An existing 6° circular curve connects a PC and PT1 as shown. It is desired to avoid having vehicles pass too close to a historical monument, so a proposal has been made to relocat... An existing 6° circular curve connects a PC and PT1 as shown. It is desired to avoid having vehicles pass too close to a historical monument, so a proposal has been made to relocate the curve 120 ft forward. The PC will remain the same. What is the length of the new curve? Read more

Steps to Solve

1. Identify Given Parameters

For the circular curve:

• Central angle, $\theta = 6^{\circ}$
• Relocation distance = 120 ft

2. Convert Central Angle to Radians

We need to convert the angle from degrees to radians for calculations:

$$ \theta_{rad} = \theta_{deg} \times \frac{\pi}{180} $$

So,

$$ \theta_{rad} = 6^{\circ} \times \frac{\pi}{180} = \frac{\pi}{30} $$

3. Determine Radius of the Original Curve

Given that the original curve's length ($L$) can be computed using:

$$ L = r \cdot \theta_{rad} $$

Rearranging gives:

$$ r = \frac{L}{\theta_{rad}} $$

However, we need to find the new radius after relocation.
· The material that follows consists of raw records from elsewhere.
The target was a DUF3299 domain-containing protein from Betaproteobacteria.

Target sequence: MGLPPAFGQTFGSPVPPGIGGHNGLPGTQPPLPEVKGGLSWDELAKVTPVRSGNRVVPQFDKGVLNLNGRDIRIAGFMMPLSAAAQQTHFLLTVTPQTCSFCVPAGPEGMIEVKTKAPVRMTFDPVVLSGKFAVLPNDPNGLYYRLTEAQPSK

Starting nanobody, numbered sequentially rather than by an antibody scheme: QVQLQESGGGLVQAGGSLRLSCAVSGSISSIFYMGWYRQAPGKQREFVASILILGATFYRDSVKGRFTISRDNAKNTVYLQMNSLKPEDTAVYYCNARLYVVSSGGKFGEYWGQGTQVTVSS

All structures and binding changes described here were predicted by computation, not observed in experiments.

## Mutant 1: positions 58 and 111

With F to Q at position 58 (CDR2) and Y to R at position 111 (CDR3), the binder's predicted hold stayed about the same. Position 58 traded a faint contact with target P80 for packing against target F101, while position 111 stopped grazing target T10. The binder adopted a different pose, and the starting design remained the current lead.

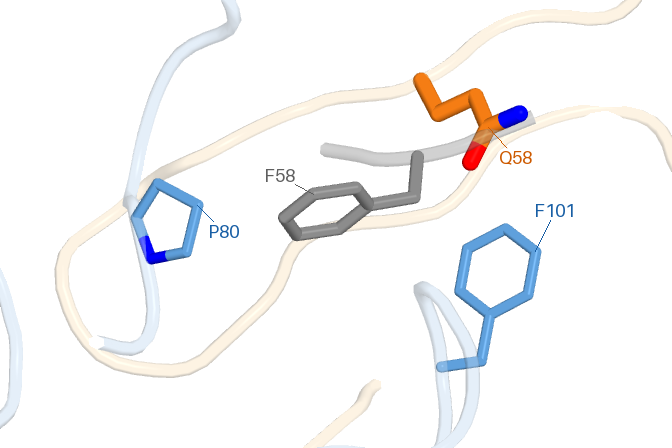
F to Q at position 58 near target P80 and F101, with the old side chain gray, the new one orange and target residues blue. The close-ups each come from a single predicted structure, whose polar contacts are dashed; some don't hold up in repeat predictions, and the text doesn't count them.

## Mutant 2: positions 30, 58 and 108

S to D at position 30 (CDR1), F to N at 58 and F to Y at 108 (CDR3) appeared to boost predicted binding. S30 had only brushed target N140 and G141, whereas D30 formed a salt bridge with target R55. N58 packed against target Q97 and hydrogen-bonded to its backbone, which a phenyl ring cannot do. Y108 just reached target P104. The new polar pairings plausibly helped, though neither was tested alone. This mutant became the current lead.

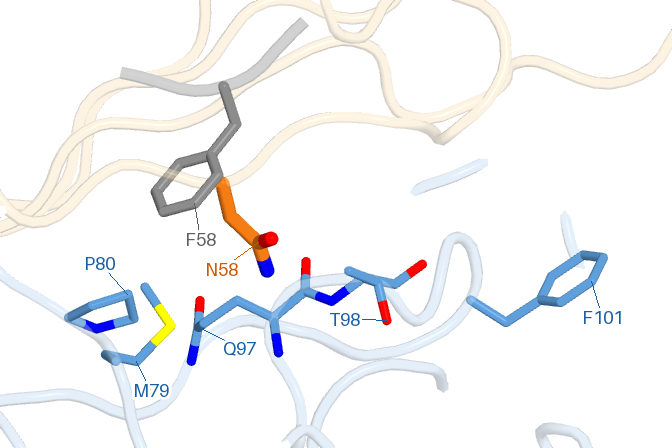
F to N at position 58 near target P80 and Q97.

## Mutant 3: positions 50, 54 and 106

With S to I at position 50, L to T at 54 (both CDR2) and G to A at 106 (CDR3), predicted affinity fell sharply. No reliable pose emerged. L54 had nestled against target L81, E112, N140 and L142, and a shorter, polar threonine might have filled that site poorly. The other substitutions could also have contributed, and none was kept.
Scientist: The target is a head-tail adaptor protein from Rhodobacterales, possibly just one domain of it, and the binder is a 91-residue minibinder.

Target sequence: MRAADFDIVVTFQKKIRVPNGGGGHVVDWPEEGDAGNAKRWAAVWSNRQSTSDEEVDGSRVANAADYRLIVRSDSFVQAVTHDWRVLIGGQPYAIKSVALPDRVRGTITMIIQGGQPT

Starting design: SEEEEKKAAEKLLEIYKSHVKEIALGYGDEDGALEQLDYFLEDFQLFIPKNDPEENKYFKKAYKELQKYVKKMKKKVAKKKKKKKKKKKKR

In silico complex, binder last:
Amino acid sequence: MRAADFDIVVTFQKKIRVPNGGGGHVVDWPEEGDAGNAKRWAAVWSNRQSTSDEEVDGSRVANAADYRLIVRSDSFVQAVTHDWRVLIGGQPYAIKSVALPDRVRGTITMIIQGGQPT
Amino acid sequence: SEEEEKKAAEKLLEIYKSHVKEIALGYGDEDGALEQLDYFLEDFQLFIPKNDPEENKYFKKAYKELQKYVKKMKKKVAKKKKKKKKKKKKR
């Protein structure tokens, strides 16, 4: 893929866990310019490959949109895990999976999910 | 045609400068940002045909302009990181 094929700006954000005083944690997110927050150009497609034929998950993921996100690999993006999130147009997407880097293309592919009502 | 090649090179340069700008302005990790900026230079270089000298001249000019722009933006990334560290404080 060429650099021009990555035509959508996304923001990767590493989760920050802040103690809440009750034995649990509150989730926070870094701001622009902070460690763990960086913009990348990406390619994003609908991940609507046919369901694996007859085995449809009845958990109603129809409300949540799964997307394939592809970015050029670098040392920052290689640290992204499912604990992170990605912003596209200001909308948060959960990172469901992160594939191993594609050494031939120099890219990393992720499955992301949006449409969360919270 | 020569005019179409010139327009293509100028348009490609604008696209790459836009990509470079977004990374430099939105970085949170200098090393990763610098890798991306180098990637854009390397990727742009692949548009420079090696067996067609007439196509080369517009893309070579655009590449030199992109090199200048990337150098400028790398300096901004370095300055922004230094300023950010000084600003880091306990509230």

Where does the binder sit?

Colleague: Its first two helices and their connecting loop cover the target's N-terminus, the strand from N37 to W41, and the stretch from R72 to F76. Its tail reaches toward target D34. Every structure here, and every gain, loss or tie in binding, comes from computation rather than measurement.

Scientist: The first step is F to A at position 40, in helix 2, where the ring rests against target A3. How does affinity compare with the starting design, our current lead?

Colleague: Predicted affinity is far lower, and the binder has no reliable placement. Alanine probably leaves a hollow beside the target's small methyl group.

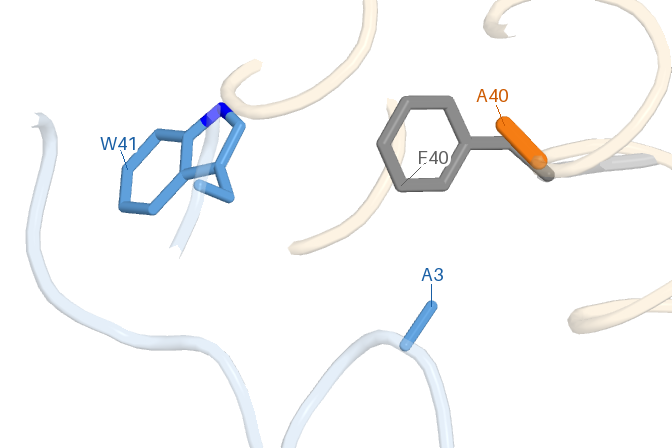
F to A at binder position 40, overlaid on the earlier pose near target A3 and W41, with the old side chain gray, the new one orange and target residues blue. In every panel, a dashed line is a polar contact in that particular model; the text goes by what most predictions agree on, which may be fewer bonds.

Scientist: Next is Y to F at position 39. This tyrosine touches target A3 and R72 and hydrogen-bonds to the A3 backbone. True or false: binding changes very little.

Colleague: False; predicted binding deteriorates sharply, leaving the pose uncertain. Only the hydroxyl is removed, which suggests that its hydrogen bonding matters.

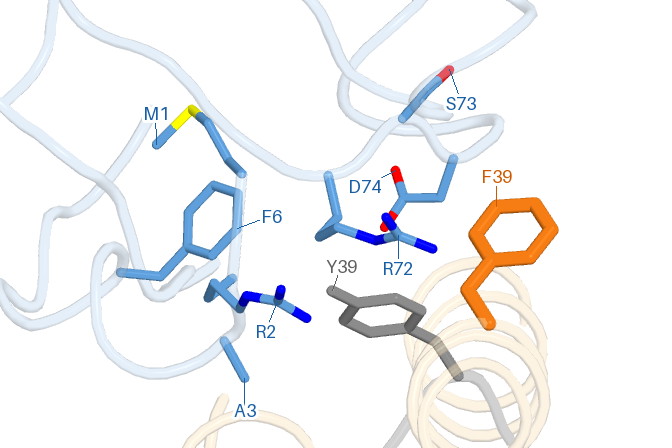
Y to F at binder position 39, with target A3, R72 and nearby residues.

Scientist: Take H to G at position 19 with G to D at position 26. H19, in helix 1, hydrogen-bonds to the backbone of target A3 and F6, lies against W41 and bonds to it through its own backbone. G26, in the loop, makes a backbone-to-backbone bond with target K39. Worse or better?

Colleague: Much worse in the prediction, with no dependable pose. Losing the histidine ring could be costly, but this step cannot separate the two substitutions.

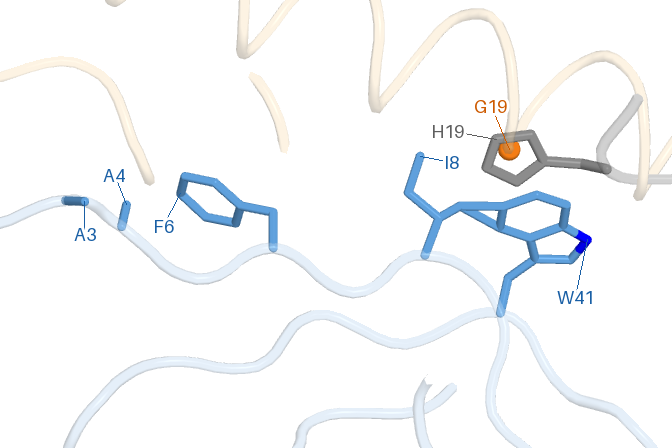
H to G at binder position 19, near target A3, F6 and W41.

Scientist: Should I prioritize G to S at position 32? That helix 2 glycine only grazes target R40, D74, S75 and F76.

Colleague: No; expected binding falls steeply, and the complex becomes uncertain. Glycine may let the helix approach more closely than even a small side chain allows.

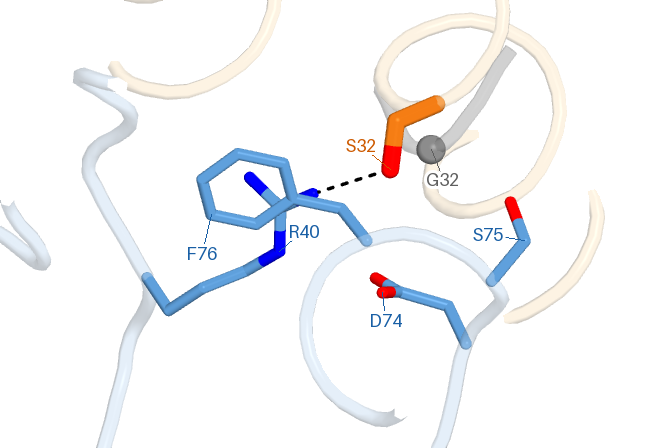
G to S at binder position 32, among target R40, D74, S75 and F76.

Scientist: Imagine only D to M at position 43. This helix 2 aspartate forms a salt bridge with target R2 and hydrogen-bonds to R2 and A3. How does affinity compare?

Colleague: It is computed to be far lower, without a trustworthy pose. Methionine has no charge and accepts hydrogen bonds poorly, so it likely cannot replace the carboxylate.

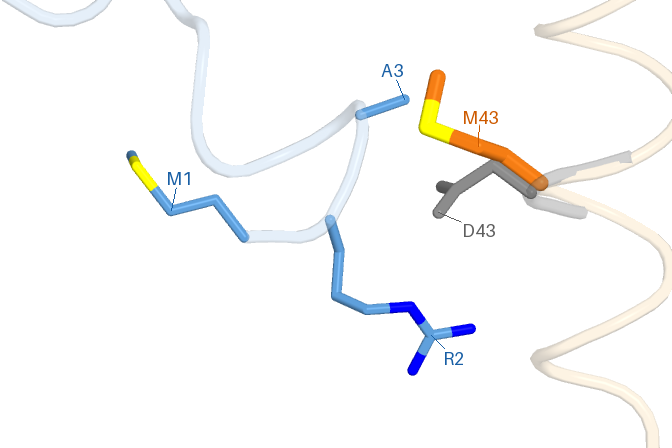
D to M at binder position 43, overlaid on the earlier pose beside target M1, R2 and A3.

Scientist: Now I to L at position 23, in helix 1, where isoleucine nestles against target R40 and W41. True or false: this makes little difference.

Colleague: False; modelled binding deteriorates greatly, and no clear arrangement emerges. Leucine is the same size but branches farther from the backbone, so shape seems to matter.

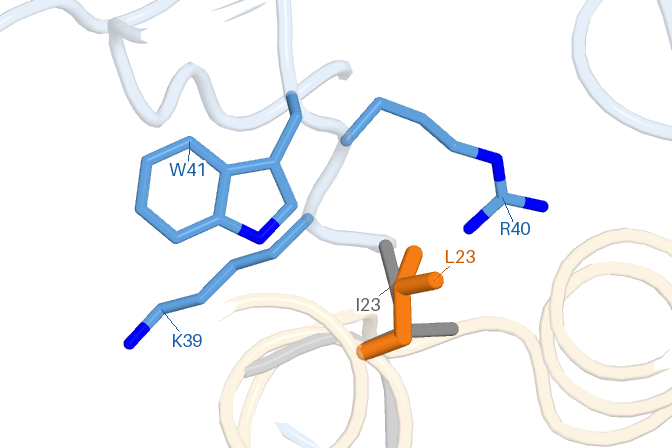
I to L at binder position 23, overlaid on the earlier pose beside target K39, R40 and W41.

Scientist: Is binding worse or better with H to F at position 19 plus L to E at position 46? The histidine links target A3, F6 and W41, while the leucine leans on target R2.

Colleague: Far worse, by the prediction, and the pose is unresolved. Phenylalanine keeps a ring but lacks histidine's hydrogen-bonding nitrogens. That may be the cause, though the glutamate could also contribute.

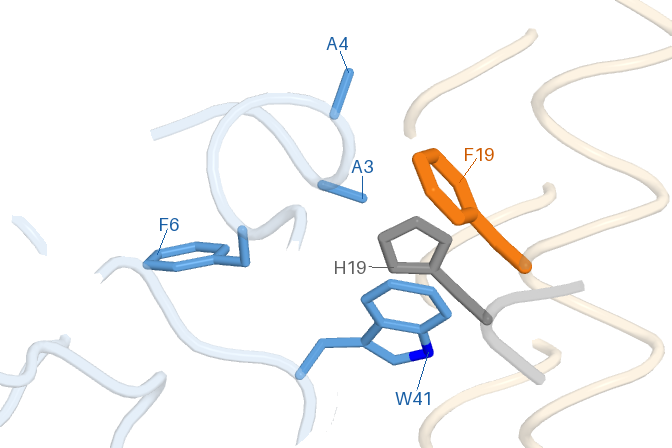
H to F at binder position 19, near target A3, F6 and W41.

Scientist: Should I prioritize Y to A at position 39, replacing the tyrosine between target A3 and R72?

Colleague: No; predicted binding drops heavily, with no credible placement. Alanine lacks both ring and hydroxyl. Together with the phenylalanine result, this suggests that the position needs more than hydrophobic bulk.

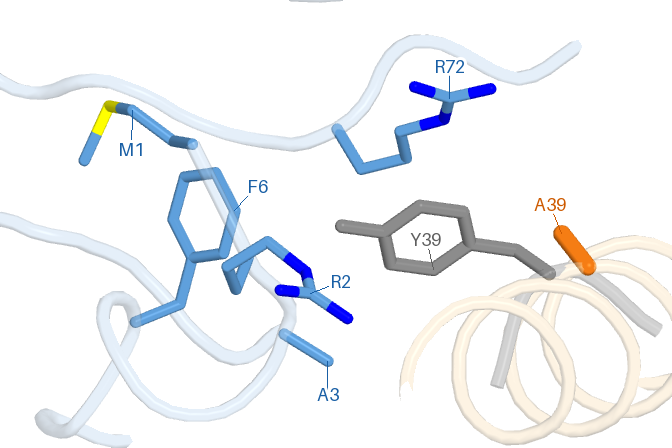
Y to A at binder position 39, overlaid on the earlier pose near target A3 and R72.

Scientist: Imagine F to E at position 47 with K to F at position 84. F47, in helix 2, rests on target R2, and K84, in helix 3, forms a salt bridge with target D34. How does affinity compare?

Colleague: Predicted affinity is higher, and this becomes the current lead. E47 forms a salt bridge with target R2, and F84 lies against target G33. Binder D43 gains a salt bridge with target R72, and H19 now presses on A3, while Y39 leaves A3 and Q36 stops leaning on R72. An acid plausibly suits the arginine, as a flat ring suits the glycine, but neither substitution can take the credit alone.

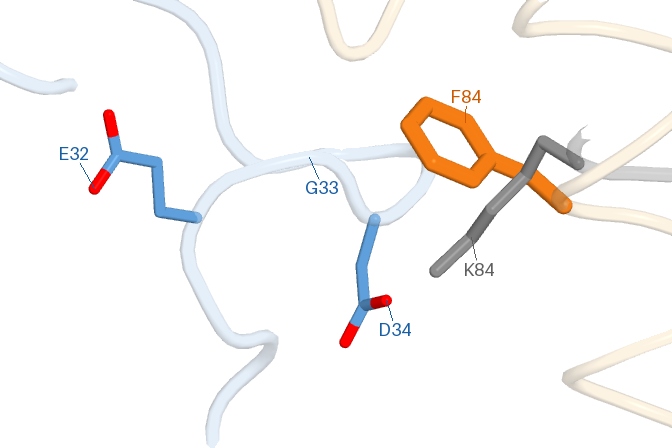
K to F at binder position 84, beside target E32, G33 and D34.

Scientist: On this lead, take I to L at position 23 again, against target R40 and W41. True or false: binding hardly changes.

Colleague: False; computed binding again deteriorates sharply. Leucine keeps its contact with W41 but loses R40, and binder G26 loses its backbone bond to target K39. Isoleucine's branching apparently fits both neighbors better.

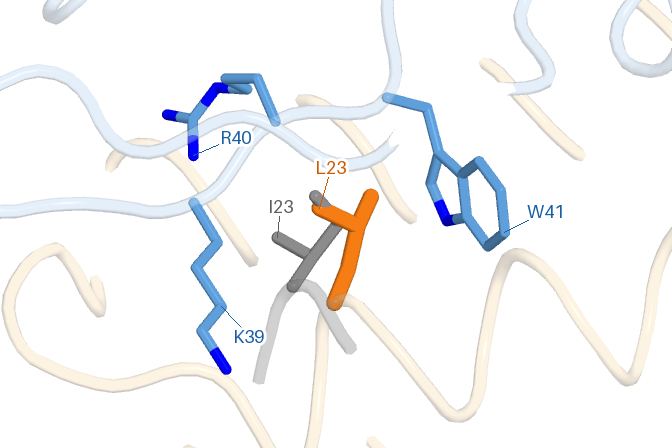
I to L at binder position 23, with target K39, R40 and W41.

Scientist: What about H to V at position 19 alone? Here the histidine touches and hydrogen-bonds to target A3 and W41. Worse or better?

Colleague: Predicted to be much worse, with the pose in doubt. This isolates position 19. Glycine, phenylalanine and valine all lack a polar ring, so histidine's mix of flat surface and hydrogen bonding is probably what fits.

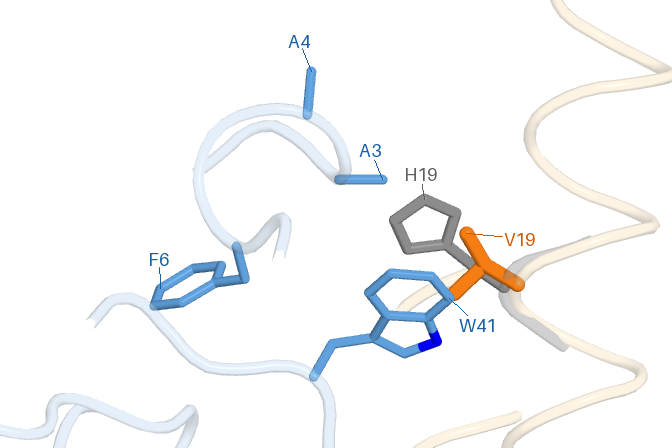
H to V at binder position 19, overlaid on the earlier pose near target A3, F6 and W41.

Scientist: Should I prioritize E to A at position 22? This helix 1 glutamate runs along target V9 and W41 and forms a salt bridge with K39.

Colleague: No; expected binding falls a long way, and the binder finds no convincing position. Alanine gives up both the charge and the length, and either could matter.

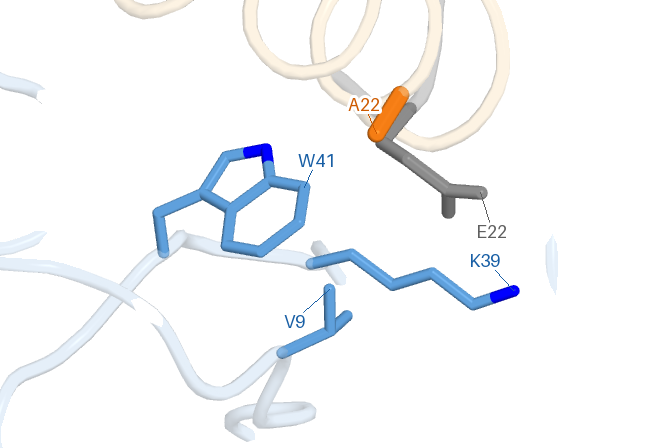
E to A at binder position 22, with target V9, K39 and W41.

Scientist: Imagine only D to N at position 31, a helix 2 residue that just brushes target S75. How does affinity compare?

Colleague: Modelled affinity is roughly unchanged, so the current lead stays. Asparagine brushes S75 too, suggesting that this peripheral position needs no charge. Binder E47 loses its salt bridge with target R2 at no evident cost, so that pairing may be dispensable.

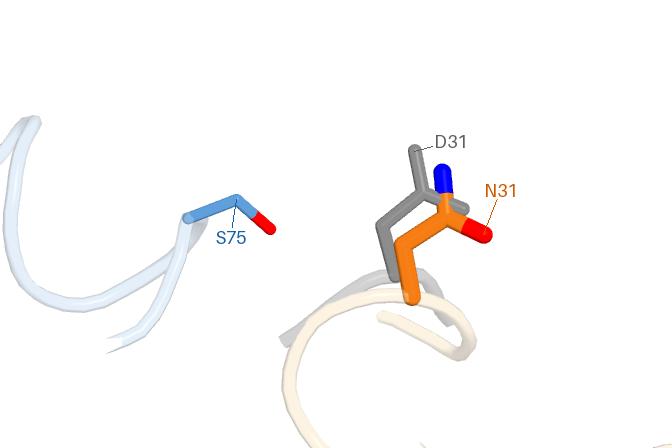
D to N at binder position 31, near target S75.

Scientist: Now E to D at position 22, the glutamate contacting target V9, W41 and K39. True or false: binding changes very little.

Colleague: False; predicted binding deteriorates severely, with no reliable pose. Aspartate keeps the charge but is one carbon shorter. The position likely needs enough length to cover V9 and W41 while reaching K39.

4. Calculate Cord Length and New Curve Length

The chord length of a circular curve with radius $r$ can be approximated for small angles using:

$$ C = 2r \sin\left(\frac{\theta_{rad}}{2}\right) $$

The new curve length will include the previous length plus the length obtained from the relocation:

$$ L_{new} = L + C_{relocation} $$

5. Find the New Length

With the length determined based on the curve's new radius, we add the adjustment for the cord created by moving the curve:

$$ L_{new} = r \cdot \theta_{rad} + 120 $$

6. Final Calculation

Substituting values into the equation gives us:

$$ L_{new} = r_{original} + 120 $$

Finally, we'll insert the radius based on the original configuration to find the new curve length.